[Information shown]
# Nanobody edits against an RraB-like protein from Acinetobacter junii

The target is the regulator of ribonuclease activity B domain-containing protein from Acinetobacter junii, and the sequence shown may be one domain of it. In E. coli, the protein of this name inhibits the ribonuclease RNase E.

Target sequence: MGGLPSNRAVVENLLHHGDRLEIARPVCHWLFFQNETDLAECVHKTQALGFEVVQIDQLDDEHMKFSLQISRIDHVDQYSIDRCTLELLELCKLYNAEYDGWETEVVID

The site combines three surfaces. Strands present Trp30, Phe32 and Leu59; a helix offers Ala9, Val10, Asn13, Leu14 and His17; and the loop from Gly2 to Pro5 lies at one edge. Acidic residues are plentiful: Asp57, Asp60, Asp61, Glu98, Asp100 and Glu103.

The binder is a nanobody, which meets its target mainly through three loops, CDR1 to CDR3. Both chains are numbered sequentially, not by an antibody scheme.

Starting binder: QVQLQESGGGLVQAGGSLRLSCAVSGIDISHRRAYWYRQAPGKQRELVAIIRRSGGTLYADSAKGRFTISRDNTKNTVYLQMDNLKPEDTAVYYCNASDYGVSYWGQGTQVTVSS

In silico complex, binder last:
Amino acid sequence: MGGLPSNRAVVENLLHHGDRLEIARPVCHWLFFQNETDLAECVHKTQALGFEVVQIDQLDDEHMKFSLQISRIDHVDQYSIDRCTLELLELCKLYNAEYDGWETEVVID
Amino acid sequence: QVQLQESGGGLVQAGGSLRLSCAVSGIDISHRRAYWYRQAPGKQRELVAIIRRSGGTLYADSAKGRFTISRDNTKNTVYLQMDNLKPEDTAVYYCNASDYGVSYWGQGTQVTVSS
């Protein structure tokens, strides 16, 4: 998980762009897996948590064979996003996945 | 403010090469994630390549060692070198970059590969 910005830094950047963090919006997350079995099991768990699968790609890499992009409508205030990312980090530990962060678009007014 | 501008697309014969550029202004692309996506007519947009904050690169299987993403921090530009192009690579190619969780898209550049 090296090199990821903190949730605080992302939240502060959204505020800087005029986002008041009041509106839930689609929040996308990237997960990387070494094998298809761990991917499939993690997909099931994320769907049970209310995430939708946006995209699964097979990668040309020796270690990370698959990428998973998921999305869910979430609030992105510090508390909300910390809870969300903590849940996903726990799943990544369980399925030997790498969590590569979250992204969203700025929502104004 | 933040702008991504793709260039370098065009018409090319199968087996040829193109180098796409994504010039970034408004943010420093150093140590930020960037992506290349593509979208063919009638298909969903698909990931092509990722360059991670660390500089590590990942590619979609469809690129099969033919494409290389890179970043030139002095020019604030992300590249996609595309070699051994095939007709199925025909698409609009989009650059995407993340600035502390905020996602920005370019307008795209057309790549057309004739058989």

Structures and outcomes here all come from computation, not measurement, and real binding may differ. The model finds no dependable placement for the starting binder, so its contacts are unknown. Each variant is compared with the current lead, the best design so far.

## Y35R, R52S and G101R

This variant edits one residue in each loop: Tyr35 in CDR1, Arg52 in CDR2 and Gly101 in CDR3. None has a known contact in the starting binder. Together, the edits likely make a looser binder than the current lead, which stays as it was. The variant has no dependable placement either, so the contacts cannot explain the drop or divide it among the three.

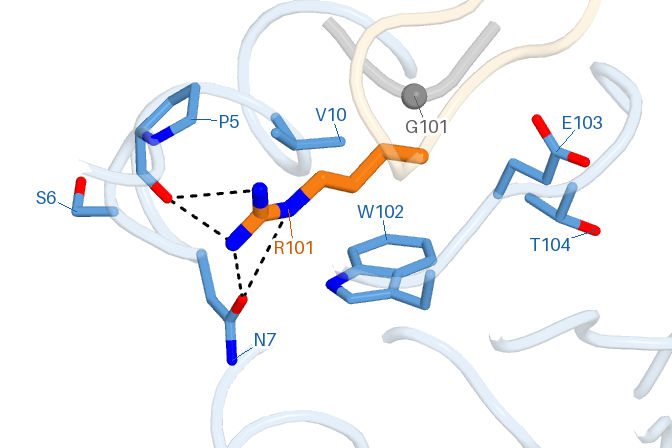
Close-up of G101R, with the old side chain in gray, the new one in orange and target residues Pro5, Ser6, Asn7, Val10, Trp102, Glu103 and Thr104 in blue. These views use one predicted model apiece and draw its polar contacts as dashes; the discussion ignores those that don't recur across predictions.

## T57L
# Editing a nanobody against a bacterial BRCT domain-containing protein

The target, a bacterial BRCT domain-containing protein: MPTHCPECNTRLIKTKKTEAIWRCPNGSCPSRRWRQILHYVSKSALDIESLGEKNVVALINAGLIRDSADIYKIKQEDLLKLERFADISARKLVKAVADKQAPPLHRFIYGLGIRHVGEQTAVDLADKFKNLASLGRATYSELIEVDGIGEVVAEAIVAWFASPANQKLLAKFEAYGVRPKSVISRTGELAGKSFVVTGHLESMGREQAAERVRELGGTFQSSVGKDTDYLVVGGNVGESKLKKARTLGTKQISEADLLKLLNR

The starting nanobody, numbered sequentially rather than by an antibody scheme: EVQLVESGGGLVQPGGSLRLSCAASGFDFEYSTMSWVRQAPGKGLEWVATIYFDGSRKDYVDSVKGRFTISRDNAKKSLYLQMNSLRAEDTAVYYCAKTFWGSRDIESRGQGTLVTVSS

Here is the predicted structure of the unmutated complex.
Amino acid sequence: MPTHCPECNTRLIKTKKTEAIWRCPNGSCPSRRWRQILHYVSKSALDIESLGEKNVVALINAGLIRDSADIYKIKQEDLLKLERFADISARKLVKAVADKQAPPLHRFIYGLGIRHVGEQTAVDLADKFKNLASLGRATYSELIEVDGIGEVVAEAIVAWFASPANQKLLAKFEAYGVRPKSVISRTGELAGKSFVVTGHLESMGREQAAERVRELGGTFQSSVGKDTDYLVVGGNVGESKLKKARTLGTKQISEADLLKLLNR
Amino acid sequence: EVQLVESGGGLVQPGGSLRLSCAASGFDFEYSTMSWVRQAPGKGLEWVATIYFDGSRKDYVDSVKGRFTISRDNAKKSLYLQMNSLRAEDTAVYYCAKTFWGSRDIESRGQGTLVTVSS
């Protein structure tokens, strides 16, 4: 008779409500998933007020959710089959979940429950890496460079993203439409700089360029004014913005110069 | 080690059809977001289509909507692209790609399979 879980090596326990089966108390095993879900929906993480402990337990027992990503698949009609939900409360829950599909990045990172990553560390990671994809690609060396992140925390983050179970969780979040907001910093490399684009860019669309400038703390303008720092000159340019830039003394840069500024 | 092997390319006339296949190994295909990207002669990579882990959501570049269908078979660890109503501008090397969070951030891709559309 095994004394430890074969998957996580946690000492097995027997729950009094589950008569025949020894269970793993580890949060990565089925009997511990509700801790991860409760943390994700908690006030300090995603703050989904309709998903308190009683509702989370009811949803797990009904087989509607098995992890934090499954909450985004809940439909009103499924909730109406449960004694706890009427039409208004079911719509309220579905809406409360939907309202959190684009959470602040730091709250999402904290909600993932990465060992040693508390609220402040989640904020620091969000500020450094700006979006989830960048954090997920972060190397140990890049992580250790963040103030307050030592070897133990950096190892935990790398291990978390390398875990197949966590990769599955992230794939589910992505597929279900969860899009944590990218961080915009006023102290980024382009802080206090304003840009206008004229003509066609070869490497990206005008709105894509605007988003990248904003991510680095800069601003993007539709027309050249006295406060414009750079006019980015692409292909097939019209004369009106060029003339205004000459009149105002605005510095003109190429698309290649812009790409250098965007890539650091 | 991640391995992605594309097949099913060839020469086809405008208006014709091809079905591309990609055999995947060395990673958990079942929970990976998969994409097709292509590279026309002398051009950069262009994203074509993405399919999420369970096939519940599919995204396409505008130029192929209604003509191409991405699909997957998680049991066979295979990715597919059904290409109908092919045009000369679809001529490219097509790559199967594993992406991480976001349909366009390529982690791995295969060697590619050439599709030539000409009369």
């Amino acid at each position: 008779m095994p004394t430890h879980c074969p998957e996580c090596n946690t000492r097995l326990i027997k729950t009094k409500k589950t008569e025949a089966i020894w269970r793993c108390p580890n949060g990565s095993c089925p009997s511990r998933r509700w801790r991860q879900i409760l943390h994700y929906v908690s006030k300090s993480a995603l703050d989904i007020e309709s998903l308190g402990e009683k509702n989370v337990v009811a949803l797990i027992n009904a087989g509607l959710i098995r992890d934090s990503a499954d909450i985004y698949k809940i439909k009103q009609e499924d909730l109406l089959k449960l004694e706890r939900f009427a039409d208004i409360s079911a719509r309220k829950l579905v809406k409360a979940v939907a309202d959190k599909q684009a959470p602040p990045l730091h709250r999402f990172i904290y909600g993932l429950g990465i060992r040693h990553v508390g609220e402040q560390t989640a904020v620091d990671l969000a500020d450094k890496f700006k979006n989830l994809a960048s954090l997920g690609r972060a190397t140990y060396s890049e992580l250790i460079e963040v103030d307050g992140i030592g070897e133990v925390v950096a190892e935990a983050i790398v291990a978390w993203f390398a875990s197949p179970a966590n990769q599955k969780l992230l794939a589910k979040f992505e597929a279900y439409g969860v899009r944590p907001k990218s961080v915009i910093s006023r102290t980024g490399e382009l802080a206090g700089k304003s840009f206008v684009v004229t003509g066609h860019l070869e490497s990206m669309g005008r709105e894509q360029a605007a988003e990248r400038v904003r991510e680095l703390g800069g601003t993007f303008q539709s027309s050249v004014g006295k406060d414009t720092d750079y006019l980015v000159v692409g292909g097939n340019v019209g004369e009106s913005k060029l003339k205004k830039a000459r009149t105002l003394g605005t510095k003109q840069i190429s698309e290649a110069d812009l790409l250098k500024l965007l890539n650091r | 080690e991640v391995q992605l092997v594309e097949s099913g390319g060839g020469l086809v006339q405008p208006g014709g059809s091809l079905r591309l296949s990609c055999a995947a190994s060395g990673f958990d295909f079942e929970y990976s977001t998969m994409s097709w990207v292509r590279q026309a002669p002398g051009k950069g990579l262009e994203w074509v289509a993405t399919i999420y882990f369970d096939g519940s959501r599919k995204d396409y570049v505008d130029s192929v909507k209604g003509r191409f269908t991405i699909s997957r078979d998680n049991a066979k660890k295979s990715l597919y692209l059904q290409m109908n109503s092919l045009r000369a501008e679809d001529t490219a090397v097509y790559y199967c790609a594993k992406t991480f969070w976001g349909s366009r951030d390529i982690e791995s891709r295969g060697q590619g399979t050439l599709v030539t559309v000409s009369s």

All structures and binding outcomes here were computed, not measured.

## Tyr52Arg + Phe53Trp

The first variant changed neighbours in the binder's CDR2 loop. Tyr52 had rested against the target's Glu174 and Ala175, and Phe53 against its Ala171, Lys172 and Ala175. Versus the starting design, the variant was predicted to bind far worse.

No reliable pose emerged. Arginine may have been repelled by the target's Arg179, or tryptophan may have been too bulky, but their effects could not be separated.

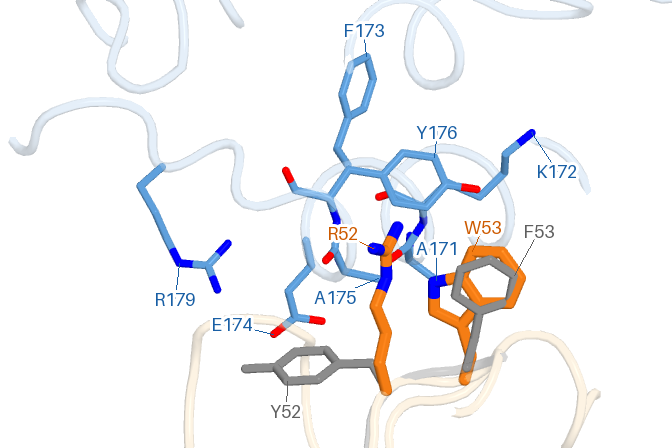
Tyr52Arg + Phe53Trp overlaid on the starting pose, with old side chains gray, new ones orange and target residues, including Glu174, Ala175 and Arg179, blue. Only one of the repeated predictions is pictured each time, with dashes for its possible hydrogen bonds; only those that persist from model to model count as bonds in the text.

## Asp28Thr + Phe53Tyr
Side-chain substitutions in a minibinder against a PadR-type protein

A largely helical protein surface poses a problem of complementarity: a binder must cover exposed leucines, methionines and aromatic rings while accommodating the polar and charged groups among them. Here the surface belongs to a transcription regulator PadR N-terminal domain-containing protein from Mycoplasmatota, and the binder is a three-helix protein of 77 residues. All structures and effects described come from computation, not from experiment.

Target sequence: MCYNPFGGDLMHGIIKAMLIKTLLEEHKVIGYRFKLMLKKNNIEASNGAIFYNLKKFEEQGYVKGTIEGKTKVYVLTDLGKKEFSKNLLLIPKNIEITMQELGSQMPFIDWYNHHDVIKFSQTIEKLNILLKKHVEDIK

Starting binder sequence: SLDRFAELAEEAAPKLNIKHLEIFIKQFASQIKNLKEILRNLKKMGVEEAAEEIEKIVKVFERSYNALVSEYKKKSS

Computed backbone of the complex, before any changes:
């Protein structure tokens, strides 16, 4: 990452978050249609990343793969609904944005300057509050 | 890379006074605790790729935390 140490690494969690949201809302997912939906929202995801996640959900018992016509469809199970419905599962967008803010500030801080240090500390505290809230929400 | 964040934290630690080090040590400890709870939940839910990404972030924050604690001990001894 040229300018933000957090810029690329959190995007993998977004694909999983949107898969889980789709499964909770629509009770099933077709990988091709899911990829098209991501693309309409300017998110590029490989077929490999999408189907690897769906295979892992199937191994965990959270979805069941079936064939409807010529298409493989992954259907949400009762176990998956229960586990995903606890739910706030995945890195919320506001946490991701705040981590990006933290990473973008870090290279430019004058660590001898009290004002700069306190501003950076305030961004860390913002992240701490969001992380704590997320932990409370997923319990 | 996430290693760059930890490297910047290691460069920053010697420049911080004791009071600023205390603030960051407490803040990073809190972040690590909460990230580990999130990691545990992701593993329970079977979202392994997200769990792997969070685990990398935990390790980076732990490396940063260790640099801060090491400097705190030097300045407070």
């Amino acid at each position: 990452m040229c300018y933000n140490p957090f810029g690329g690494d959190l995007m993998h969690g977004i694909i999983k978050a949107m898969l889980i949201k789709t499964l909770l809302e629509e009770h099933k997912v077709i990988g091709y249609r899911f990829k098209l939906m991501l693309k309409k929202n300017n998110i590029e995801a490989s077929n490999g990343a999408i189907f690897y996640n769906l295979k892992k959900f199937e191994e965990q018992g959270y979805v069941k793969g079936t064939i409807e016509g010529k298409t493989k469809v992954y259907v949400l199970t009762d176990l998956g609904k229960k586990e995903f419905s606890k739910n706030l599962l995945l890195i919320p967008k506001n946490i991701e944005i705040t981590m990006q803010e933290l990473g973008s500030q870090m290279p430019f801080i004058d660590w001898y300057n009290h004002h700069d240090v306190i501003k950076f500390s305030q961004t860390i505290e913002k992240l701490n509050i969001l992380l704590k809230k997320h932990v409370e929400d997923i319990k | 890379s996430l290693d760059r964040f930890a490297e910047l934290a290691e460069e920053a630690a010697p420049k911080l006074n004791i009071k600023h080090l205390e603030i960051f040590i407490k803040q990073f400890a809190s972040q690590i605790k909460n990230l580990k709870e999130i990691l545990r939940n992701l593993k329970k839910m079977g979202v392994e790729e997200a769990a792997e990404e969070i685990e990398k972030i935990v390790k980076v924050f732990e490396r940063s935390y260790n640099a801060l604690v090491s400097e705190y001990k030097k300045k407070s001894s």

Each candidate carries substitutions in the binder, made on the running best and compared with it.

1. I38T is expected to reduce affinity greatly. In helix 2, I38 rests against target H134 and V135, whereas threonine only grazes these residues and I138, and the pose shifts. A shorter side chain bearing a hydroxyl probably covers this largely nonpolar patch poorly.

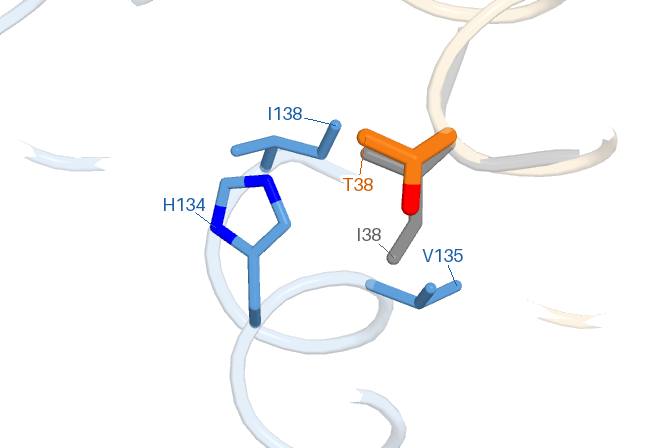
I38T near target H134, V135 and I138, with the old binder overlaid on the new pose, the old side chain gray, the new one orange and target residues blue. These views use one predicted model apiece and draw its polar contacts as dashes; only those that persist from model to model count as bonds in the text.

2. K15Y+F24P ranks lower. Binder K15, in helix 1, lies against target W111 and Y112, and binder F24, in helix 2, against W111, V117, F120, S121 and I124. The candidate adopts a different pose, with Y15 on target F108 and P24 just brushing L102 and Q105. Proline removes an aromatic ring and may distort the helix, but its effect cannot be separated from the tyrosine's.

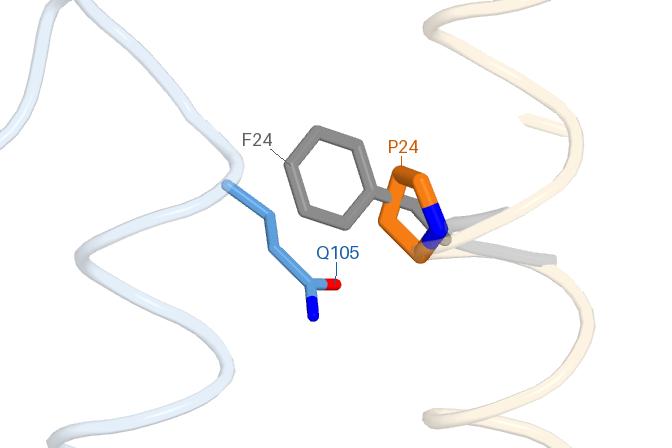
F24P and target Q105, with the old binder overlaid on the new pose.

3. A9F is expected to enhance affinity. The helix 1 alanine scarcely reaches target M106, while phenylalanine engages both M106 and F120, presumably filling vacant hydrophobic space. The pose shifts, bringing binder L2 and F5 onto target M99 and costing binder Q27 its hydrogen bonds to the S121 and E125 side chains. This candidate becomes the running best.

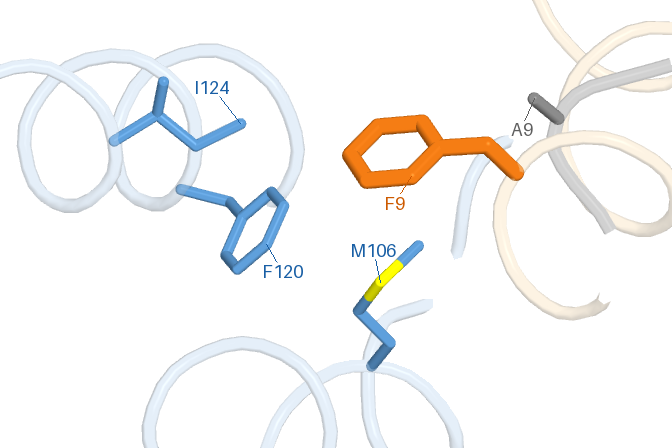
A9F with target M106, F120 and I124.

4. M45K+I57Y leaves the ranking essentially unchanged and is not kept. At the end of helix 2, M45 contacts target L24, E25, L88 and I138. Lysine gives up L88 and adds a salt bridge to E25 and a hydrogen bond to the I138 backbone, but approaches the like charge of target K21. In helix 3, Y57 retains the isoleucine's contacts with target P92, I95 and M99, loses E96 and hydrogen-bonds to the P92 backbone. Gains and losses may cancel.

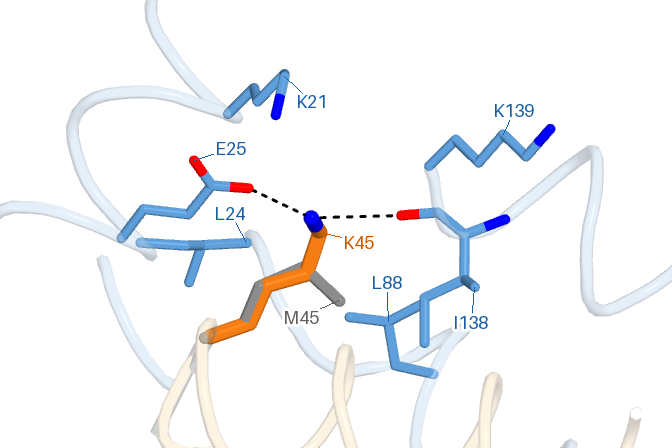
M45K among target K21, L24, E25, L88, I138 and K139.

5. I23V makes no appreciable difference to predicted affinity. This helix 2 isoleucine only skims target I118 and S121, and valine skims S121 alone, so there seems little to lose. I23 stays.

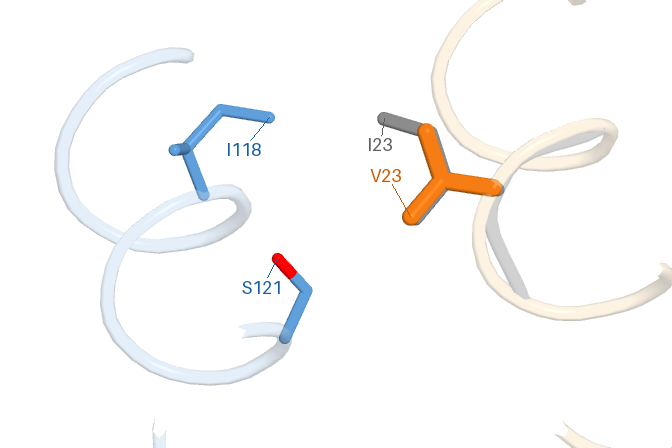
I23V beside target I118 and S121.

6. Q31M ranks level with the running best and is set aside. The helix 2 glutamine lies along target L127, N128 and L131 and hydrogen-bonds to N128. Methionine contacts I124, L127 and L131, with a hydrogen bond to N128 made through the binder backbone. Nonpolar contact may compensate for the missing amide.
[/Information shown]
● Brief
If a line of the data holds the string "MGGLPSNRAVVENLLHHGDRLEIARPVCHWLFFQNETDLAECVHKTQALGFEVVQIDQLDDEHMKFSLQISRIDHVDQYSIDRCTLELLELCKLYNAEYDGWETEVVID", list it.

● Solution for this problem
Target sequence: MGGLPSNRAVVENLLHHGDRLEIARPVCHWLFFQNETDLAECVHKTQALGFEVVQIDQLDDEHMKFSLQISRIDHVDQYSIDRCTLELLELCKLYNAEYDGWETEVVID
Amino acid sequence: MGGLPSNRAVVENLLHHGDRLEIARPVCHWLFFQNETDLAECVHKTQALGFEVVQIDQLDDEHMKFSLQISRIDHVDQYSIDRCTLELLELCKLYNAEYDGWETEVVID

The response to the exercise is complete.